Capítulo aparte merece la línea de programas de fomento de las vocaciones emprendedoras basadas en el fomento de la economía social, a la sazón la imperante, que transmiten la fórmula de la cooperativa como el súmmum  y no como una posibilidad más entre diferentes opciones. Si consideramos la necesidad de una educación inclusiva, integradora y universal, no podemos difundir en las aulas esquemas que no hagan visible al 99,3 % de las PYME’s. Según las estadísticas de la Dirección General de la PYME (Retrato de la PYME 2010), considerado el ámbito estatal, sólo el 0,7 % de las PYME españolas desarrollan su actividad bajo esta figura.

¿Qué ocurre con las otras figuras empresariales? ¿Cómo se refleja en el aula la autonomía e iniciativa personal demostrada por el empresariado a título individual? [1]

Considero como miembro de la comunidad educativa que llevar la realidad de la empresa a las aulas requiere un mayor rigor, como el empleado para transferir la realidad desde el sector empresarial al sistema educativo.

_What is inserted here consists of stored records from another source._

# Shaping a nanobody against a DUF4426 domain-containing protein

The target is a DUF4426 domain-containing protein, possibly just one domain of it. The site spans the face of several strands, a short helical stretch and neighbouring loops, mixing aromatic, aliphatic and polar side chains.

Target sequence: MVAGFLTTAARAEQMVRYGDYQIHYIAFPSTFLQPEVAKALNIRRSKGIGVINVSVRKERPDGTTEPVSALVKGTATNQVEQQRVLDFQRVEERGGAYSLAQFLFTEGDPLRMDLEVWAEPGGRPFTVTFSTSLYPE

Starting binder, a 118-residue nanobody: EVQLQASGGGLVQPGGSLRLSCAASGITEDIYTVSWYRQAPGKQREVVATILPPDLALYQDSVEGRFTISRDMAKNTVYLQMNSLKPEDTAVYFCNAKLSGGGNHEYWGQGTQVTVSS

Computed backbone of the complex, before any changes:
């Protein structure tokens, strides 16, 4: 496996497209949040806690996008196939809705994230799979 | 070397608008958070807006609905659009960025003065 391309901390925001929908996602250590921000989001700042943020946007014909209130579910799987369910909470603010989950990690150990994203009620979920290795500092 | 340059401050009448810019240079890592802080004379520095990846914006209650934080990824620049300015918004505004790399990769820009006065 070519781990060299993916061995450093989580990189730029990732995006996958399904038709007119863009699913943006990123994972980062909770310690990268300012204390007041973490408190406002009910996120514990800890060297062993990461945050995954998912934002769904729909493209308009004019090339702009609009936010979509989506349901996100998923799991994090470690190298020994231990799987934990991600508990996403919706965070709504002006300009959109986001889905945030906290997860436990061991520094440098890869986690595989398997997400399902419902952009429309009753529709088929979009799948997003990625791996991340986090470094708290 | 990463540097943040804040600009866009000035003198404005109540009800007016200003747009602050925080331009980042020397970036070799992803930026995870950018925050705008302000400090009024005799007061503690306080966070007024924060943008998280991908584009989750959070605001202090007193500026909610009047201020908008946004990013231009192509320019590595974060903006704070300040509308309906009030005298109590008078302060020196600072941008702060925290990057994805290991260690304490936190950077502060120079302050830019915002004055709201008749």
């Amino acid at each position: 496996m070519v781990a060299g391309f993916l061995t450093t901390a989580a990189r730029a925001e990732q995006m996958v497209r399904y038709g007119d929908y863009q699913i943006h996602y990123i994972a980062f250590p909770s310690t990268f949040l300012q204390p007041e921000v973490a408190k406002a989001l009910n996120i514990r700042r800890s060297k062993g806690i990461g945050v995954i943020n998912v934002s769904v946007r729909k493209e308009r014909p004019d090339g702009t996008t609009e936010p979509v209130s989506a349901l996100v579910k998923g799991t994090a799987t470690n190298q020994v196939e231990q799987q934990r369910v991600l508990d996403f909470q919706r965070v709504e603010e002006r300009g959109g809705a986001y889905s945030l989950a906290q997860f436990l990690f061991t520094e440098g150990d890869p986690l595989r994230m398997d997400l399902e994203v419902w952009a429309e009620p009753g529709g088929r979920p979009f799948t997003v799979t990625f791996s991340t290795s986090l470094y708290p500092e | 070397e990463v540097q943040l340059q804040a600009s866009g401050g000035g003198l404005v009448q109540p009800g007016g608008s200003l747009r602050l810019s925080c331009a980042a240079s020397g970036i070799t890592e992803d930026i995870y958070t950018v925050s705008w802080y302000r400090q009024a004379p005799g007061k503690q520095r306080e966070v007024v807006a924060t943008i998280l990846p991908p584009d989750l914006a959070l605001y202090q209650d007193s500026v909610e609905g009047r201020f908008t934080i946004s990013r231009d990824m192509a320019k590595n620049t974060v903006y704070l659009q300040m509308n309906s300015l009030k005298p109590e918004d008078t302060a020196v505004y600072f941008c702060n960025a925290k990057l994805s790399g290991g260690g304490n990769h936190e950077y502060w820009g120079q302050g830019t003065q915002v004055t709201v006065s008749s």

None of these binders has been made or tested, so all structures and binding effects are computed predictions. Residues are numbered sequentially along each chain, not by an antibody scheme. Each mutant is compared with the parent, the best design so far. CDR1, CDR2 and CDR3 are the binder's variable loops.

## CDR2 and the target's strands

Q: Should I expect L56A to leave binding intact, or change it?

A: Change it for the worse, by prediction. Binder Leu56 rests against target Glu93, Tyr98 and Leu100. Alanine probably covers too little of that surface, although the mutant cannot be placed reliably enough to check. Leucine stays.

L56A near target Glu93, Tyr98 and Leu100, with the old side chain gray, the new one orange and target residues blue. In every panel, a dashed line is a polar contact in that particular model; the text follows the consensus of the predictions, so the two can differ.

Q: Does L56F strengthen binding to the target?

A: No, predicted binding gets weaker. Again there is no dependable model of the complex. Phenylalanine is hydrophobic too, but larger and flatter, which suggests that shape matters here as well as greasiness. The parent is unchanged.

De este modo, evitaremos manifestaciones que indiquen que la cooperativa es la única forma de emprender con responsabilidad social y el sesgo observado en la aplicación de los proyectos educativos relacionados con el fomento de las vocaciones emprendedoras. Reproduzco un pasaje de la introducción realizada por parte de un maestro en un colegio de un pueblo andaluz en relación al programa Emprender en Mi Escuela (creado a finales de la década de los noventa del siglo anterior):

“…Les damos a elegir (al alumnado) entre dos posibilidades: que monten una cooperativa donde tomen las decisiones en común y se reparten los beneficios o que trabajen para otro en una sociedad donde el empresario se lleva el dinero…”

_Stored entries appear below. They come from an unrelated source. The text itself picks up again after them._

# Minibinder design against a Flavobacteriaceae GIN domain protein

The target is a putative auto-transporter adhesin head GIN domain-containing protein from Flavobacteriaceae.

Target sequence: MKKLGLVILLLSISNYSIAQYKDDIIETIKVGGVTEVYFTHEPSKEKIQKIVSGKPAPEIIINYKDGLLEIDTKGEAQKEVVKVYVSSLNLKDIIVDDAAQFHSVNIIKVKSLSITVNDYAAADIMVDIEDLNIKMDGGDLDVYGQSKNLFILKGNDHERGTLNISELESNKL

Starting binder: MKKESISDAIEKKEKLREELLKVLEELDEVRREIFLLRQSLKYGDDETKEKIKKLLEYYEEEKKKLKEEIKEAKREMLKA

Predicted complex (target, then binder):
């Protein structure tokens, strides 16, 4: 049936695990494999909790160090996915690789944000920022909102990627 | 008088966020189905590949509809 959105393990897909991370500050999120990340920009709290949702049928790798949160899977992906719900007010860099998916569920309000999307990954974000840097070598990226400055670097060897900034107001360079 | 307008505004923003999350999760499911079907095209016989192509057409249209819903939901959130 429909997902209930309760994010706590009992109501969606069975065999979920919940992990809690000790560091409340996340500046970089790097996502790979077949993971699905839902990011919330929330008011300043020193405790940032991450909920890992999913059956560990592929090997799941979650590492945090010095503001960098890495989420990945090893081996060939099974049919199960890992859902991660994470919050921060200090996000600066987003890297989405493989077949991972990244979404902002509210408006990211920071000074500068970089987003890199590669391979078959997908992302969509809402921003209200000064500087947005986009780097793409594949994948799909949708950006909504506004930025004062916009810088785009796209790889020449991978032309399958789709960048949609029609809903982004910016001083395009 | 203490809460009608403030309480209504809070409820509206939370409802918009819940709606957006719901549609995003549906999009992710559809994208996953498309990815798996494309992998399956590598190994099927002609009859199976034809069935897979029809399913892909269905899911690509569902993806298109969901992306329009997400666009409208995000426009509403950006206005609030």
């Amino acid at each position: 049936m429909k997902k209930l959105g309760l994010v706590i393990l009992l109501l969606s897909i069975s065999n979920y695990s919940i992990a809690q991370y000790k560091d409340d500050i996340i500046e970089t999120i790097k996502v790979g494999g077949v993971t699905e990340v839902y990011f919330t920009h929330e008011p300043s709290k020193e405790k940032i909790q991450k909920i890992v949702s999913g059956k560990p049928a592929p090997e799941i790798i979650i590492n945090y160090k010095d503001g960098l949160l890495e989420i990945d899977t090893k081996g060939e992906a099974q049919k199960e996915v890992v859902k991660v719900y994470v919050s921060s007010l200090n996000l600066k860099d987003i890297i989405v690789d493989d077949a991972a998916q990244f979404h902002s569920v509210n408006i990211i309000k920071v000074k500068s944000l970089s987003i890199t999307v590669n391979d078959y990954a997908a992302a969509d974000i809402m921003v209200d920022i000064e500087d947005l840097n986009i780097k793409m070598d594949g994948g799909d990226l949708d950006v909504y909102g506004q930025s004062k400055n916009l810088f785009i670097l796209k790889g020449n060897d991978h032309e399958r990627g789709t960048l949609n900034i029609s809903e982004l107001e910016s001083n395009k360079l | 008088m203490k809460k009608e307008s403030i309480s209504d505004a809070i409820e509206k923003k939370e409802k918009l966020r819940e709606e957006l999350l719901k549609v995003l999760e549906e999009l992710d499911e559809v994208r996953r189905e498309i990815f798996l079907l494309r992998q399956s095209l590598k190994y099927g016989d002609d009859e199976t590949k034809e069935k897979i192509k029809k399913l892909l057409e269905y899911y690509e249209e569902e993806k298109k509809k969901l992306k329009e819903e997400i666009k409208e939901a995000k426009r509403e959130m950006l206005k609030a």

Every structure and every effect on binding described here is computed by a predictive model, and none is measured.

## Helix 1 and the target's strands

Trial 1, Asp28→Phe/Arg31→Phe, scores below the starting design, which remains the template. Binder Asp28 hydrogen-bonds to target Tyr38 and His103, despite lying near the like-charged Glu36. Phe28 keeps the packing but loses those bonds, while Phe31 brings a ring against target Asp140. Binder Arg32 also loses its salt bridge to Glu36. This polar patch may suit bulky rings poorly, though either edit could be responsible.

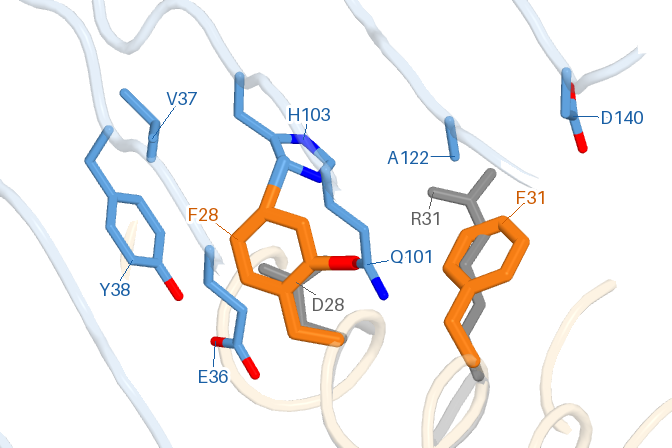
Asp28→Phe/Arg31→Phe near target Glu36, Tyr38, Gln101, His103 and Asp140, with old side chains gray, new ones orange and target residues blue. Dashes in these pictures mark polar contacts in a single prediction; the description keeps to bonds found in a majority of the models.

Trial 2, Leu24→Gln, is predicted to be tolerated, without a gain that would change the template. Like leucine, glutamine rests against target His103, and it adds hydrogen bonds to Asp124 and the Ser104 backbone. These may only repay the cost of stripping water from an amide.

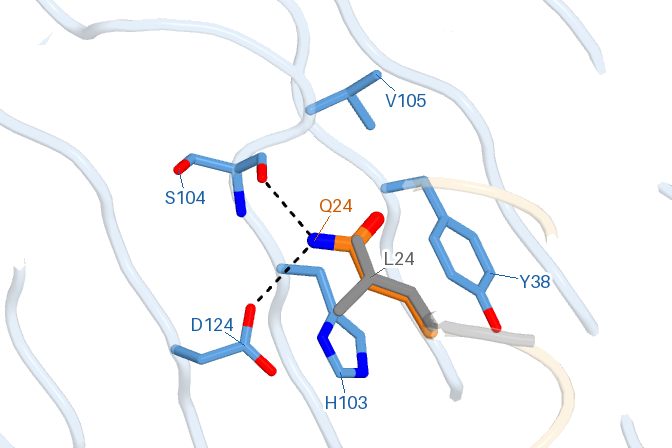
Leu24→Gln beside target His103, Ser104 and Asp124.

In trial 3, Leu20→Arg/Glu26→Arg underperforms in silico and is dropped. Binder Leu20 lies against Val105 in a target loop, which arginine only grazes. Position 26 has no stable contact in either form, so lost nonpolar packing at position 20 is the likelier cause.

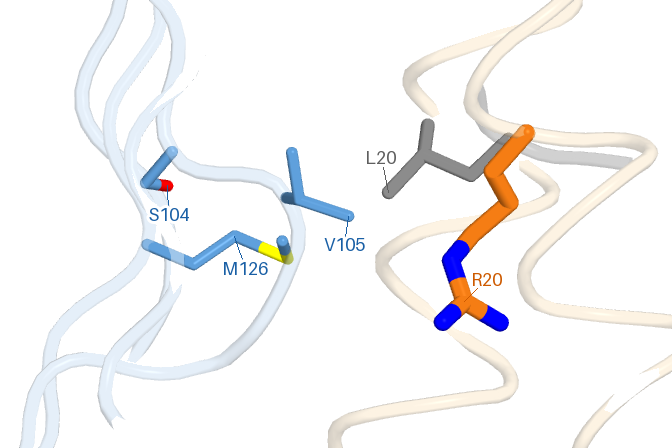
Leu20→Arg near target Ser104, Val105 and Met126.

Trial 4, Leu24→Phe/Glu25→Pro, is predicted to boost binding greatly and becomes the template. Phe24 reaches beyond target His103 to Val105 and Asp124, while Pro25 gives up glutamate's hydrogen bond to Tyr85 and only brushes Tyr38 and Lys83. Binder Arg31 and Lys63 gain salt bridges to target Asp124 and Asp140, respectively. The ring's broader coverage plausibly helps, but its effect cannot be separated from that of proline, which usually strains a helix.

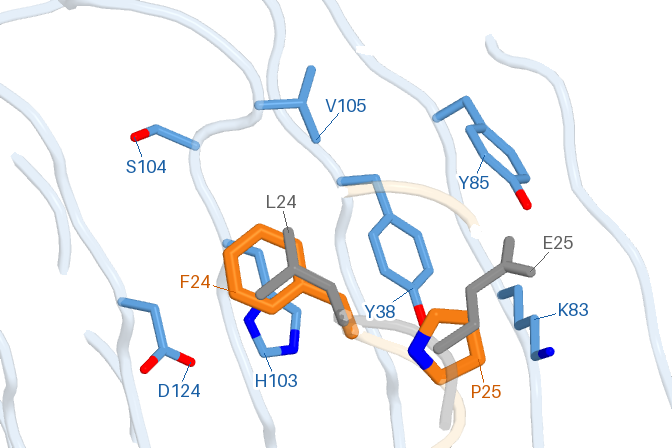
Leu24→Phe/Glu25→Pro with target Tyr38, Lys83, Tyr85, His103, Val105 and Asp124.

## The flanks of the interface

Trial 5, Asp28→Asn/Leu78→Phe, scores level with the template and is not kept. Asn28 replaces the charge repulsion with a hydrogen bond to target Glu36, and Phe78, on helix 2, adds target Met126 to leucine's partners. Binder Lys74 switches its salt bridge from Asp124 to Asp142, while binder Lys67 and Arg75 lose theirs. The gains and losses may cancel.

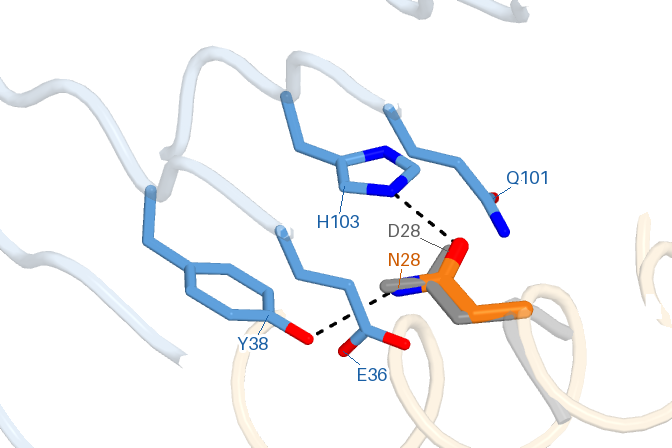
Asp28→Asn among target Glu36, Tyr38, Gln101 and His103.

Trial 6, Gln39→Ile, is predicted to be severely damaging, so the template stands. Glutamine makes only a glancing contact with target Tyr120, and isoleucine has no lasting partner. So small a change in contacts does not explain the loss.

Todo ello, para no caer en el error subrayado, con el total respeto hacia la fórmula cooperativa, como el que le debemos a cualquier otra fórmula empresarial. No en vano, participo como empresario en fórmulas de economía social.

 

 


[1] Las empresas individuales suponen según el informe aportado como recurso adicional el 53,5 % de las PYMES del Estado español.